#### TASK OBJECTIVE
In the listing below, write out exactly each line from the first through the one containing "The target is a bacterial".
━━━━━━━━━━
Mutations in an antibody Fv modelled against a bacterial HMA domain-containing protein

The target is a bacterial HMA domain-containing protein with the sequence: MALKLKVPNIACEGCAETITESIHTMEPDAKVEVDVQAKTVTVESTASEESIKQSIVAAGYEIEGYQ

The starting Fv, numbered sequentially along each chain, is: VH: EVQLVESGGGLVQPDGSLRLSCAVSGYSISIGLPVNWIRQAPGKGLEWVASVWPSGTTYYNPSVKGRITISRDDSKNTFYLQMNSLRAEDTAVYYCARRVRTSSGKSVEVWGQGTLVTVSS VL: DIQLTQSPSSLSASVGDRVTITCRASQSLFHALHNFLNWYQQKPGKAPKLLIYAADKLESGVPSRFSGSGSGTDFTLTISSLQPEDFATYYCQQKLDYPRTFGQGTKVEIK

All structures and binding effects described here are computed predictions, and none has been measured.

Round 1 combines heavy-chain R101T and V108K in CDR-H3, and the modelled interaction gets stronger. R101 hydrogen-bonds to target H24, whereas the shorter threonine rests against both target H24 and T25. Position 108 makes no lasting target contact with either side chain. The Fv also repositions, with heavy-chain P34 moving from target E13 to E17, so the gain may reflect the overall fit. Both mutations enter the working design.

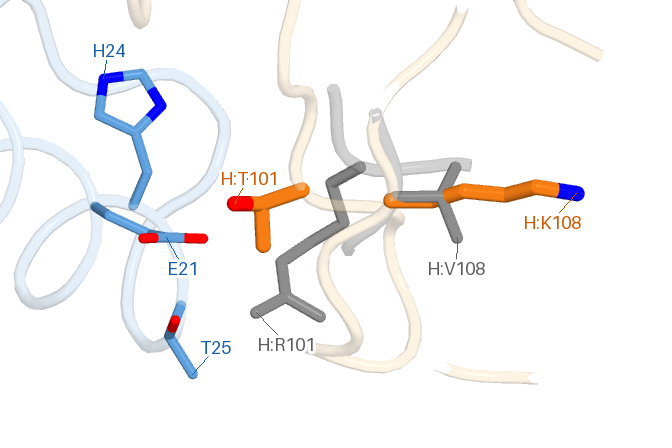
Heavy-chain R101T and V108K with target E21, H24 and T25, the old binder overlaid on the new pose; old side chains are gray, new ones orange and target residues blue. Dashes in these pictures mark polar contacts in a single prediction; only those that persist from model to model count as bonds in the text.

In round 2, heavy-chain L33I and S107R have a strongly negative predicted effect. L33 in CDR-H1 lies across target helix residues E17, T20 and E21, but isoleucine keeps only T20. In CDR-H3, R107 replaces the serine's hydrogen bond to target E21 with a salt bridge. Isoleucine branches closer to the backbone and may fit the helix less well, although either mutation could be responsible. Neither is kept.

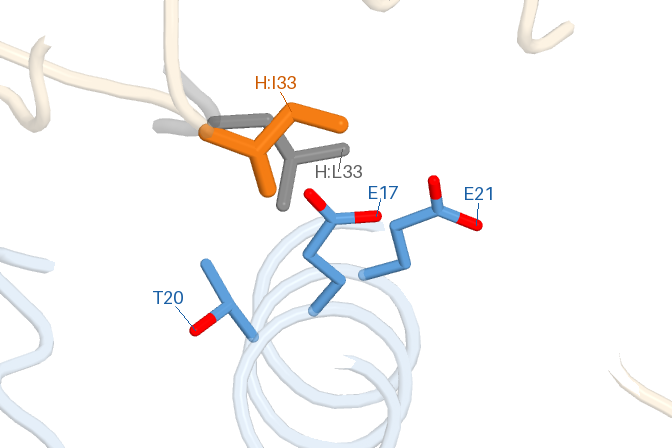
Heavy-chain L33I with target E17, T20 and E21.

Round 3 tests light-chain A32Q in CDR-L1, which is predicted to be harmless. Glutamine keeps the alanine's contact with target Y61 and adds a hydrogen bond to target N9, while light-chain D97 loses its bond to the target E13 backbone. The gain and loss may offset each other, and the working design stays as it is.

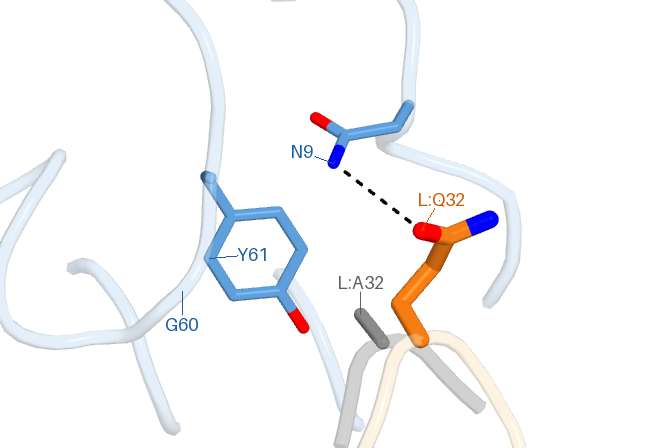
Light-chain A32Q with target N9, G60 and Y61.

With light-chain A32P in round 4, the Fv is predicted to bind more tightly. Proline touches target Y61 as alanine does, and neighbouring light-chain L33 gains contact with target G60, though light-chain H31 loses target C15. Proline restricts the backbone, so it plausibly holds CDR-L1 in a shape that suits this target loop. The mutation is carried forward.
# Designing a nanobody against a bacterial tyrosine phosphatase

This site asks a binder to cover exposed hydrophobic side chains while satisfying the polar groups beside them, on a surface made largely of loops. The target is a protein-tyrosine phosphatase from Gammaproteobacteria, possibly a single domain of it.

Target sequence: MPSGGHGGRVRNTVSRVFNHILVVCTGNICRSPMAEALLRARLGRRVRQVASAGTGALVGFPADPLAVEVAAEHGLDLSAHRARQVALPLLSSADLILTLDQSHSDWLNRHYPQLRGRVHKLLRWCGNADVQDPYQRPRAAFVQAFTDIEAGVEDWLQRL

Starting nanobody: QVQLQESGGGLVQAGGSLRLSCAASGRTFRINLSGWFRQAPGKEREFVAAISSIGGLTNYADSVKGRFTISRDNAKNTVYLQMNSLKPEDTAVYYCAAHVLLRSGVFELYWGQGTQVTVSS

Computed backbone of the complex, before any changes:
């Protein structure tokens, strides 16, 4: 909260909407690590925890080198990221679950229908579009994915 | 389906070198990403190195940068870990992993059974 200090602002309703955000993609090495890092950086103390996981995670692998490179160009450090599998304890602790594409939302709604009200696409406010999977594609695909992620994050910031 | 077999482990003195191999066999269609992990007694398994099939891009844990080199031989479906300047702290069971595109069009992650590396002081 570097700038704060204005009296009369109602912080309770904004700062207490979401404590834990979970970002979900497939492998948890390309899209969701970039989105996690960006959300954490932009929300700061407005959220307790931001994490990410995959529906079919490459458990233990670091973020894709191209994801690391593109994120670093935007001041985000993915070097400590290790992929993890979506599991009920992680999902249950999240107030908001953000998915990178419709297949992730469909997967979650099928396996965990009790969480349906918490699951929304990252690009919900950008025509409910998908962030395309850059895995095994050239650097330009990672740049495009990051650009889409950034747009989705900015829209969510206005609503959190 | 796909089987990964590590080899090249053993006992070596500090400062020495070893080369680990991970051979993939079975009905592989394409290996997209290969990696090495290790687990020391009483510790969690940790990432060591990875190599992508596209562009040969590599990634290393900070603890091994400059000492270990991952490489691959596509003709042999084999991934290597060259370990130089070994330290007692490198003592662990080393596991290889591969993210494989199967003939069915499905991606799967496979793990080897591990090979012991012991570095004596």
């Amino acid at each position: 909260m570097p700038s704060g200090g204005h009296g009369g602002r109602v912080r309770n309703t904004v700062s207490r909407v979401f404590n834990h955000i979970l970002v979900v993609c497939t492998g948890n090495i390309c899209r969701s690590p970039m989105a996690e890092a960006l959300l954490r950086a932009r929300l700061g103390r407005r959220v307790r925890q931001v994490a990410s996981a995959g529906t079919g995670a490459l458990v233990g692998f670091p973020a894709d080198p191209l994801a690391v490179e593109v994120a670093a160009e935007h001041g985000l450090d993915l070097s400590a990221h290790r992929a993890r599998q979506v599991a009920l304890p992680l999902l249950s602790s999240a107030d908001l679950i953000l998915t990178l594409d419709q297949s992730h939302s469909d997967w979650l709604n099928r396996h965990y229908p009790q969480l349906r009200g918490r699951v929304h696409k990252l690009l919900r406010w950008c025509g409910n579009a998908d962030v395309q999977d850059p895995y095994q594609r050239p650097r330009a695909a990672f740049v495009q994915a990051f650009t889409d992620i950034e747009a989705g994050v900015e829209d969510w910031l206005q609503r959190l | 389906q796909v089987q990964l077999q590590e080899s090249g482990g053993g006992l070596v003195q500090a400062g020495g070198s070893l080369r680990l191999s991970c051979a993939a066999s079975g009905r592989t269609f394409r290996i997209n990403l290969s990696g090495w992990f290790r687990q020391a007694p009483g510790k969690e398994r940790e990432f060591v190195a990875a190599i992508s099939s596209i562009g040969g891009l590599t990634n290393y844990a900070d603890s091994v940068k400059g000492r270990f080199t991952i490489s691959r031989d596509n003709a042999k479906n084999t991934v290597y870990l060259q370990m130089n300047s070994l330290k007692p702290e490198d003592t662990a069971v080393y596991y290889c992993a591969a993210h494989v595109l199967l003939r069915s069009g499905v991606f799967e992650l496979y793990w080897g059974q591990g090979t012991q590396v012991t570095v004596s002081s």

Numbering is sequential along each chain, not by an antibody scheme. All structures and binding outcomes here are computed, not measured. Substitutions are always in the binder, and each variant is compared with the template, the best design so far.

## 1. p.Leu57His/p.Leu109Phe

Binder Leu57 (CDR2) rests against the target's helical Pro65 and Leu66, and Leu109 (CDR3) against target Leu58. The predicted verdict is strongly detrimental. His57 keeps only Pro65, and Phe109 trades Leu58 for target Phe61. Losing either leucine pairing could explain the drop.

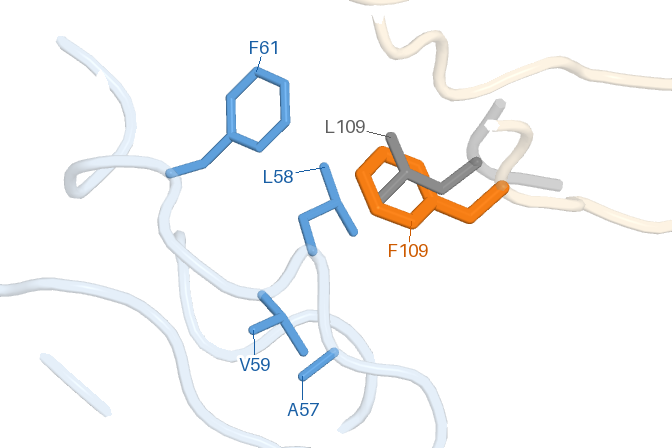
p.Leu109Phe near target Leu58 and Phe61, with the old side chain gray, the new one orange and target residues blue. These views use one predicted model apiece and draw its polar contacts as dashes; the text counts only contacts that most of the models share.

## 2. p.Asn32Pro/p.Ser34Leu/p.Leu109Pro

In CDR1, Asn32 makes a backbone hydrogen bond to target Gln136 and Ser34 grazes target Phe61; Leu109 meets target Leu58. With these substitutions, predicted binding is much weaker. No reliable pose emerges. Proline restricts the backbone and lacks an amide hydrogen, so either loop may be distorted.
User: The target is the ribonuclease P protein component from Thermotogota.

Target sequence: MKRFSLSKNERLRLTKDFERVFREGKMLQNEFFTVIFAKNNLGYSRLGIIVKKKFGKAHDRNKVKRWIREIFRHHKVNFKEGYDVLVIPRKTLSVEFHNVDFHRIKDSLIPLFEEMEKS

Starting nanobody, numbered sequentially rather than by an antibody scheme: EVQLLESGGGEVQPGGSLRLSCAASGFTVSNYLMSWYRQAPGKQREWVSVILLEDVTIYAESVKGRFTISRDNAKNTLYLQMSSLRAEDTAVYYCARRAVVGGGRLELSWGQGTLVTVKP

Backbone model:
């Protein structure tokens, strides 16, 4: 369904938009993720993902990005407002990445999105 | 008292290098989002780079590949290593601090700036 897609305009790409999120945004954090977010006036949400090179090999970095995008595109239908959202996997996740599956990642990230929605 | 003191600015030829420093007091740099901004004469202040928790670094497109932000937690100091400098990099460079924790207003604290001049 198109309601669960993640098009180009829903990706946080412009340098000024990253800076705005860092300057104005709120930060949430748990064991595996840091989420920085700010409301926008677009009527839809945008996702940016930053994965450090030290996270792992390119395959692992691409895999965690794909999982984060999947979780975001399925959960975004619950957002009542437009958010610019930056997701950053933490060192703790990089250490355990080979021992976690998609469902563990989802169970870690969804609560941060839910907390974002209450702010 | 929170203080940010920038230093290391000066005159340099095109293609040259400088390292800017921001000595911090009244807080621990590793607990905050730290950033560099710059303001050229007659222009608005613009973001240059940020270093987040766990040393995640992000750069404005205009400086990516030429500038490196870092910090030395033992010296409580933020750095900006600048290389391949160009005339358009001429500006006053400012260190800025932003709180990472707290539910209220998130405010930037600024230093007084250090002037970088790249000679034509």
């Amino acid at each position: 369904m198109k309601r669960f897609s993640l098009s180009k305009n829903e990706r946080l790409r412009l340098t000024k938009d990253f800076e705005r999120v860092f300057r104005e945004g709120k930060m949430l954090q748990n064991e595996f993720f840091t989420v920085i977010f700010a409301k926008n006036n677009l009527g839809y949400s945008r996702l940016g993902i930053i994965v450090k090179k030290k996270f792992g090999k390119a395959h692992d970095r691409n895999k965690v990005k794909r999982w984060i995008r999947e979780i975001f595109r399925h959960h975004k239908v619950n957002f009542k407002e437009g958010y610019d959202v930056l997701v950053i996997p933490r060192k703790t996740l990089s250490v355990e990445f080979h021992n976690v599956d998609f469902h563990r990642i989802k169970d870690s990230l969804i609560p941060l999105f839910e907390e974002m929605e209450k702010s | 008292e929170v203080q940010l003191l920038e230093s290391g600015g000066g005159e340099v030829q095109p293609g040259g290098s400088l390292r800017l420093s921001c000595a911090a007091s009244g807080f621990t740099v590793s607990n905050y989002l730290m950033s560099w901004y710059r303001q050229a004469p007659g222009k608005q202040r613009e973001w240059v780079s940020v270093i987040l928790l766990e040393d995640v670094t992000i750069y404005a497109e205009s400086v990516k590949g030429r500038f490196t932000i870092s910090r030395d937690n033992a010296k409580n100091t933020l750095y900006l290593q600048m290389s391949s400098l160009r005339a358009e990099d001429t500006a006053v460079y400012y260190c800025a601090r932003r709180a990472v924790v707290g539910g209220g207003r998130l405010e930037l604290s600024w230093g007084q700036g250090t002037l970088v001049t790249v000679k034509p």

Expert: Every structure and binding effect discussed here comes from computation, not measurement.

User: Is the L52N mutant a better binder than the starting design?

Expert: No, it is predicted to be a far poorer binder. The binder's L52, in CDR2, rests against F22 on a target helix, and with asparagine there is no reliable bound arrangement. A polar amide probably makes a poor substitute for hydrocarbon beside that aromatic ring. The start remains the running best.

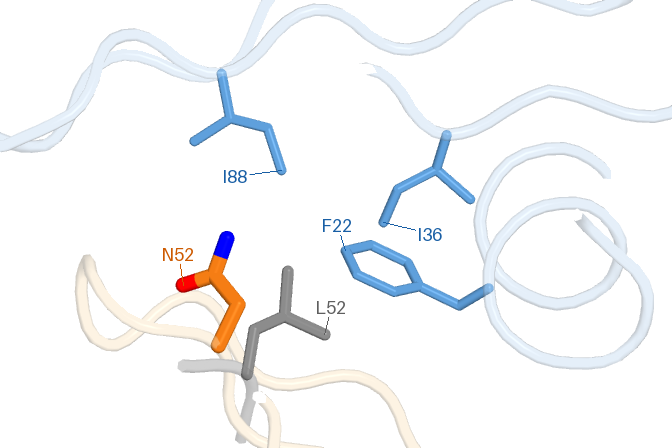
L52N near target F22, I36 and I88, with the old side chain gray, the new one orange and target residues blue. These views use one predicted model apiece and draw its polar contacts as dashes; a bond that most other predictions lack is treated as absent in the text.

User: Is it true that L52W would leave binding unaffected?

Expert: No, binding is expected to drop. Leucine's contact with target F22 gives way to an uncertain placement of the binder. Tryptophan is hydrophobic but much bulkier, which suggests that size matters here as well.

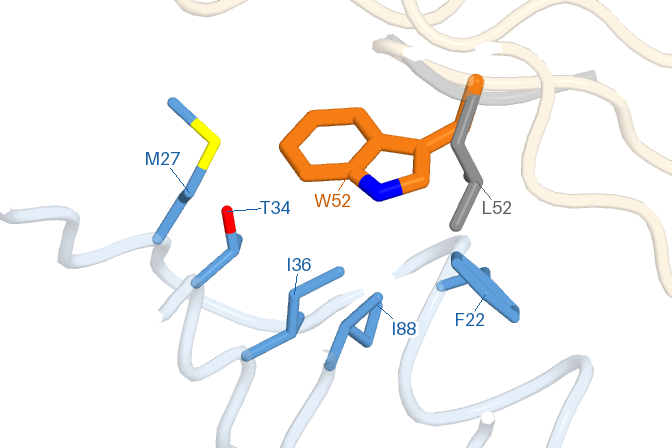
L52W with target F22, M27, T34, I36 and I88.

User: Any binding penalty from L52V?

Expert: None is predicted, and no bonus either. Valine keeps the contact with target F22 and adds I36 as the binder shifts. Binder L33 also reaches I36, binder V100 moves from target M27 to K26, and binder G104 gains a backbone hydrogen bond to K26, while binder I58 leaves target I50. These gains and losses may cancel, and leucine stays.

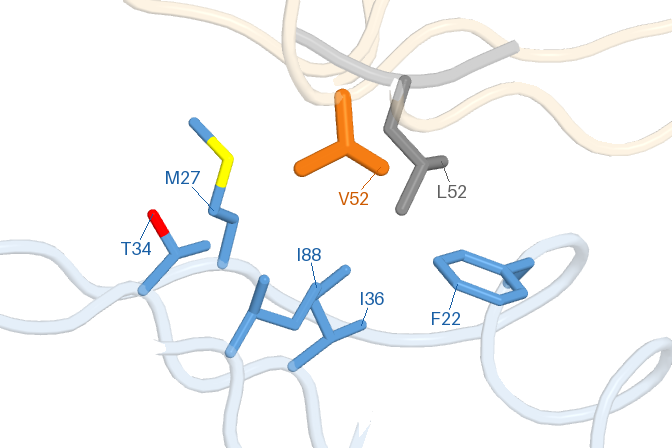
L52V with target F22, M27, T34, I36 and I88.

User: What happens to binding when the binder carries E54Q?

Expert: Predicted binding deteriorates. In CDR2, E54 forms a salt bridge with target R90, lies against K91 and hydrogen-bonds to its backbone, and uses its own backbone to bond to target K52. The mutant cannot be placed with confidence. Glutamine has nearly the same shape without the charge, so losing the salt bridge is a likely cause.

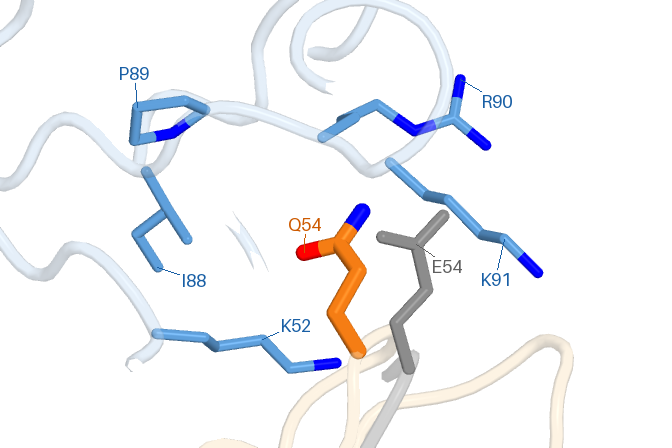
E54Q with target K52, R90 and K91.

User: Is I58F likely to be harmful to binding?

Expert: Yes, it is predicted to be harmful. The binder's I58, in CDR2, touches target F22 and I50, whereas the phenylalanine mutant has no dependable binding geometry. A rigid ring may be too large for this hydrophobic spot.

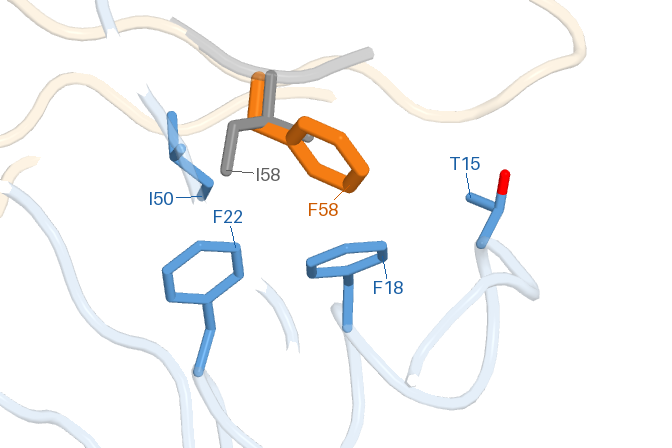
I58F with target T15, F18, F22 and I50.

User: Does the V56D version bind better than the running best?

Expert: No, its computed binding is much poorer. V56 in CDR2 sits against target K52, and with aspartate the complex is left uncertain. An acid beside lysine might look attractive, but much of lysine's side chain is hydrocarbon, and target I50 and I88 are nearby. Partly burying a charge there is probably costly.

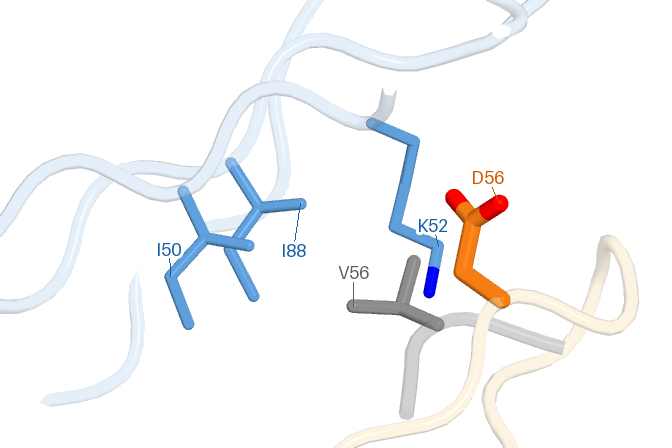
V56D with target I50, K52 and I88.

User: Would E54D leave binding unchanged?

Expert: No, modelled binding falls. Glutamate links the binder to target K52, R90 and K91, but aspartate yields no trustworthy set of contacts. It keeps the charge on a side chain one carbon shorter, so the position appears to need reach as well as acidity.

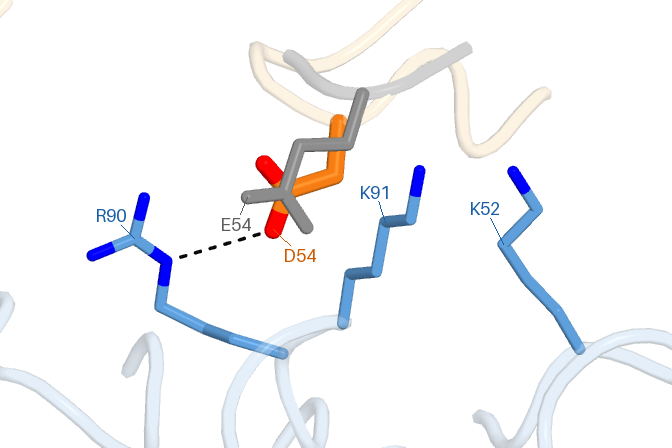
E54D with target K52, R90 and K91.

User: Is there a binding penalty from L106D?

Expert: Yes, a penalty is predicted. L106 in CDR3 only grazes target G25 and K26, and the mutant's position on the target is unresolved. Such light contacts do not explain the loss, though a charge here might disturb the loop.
━━━━━━━━━━
#### RESULT OF THE TASK
Mutations in an antibody Fv modelled against a bacterial HMA domain-containing protein

The target is a bacterial HMA domain-containing protein with the sequence: MALKLKVPNIACEGCAETITESIHTMEPDAKVEVDVQAKTVTVESTASEESIKQSIVAAGYEIEGYQ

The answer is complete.